Gary R. Solon, professor of economics, LSA; and faculty associate, Institute for Social Research’s Survey Research Center, May 31, 2007. Solon received a Bachelor of Arts degree from Harvard University in 1975 and his Ph.D. from Princeton University in 1983. He joined the U-M faculty in 1983 and was chair of the Department of Economics from 1999-2003. Solon was an expert in labor economics and applied econometrics. His research focused on the persistence of earnings across time — both within the earnings history of individual workers and across generations within families. Solon was also an outstanding teacher and adviser. He received multiple awards for classroom teaching and was an important mentor to many students.
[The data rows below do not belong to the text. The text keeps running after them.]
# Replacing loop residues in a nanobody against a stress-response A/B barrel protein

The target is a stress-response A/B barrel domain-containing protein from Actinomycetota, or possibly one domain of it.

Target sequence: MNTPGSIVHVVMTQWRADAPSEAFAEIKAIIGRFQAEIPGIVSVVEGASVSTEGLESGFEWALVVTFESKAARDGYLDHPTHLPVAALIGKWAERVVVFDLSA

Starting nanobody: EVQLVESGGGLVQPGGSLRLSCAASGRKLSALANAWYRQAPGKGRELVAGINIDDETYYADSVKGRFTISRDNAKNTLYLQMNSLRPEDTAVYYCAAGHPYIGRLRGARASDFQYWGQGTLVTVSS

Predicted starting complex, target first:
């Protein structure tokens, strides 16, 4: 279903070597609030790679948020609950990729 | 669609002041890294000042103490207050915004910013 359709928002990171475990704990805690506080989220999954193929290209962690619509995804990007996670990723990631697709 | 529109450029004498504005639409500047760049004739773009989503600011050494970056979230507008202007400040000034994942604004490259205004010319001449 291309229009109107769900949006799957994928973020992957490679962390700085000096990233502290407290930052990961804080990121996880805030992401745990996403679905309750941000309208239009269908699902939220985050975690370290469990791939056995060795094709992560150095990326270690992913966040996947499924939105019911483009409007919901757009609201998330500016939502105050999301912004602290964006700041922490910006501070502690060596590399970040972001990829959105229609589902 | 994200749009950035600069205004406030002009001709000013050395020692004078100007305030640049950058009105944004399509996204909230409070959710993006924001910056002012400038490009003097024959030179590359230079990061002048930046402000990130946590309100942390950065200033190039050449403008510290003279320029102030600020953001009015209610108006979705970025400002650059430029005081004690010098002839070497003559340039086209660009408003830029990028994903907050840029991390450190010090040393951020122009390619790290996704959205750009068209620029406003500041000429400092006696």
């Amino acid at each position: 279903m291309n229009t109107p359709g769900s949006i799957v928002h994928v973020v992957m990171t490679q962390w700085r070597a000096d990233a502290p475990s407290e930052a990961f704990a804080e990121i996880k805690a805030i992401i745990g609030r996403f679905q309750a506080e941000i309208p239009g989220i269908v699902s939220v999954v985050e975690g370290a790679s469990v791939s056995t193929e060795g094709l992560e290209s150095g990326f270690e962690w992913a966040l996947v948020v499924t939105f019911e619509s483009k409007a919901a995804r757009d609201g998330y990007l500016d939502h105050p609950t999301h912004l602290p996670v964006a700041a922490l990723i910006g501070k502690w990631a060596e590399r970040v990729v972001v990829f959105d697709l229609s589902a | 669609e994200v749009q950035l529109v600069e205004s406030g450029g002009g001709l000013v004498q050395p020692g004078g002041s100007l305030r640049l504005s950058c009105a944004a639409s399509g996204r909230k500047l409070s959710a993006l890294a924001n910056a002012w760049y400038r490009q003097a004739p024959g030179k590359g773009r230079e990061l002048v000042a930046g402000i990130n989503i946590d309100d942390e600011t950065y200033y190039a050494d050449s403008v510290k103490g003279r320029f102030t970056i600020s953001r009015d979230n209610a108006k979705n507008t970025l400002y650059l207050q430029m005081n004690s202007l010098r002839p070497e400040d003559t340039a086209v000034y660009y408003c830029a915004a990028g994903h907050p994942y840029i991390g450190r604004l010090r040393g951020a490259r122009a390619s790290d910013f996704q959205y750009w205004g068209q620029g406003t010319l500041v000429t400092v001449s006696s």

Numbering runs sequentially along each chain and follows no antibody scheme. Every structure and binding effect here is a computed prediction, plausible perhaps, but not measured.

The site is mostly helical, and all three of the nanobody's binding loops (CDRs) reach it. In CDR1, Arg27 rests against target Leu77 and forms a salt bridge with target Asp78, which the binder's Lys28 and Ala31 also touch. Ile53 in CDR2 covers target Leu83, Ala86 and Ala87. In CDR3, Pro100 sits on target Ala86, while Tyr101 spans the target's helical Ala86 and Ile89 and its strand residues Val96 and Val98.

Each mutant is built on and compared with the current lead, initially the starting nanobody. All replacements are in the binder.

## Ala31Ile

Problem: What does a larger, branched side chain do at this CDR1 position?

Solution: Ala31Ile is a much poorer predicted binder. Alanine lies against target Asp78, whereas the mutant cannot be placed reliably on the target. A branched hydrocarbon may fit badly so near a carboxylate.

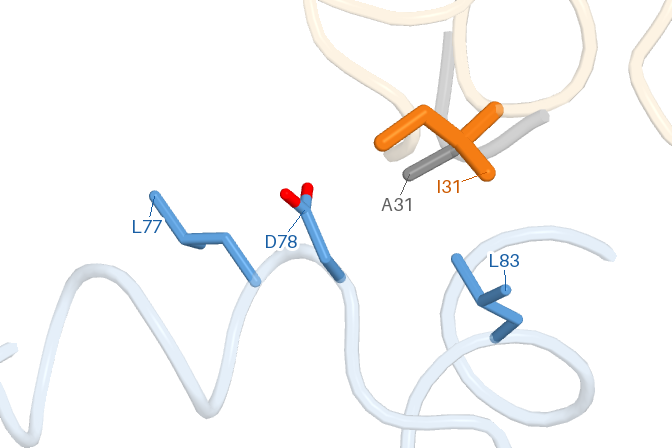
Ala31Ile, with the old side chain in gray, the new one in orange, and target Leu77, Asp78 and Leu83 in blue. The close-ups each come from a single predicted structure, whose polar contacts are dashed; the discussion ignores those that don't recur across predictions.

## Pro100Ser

Levi T. Thompson, Richard E. Balzhiser Collegiate Professor of Chemical Engineering, professor of chemical engineering, professor of mechanical engineering, director of the Hydrogen Energy Technology Laboratory, and director of the Michigan Louis Stokes Alliance for Minority Participation in the College of Engineering, Sept. 30, 2018. Thompson received his Bachelor in Chemical Engineering degree in 1981 from the University of Delaware. He received a Master of Science in Engineering degree in 1982, a second Master of Science in Engineering degree in 1986 and a Ph.D. in 1986 from U-M. He joined the U-M faculty in 1988. Thompson is a pre-eminent scholar in the areas of nanostructured catalytic materials and energy storage. He received many awards, including the NSF Presidential Young Investigator Award. Thompson co-founded T/J Technologies, Inc. and founded Inmatech Inc. Thompson has served on several bodies, including the Chemical Sciences Roundtable of the National Academies of Sciences, Engineering, and Medicine and the Chemical Technology Operating Council of the American Institute of Chemical Engineers.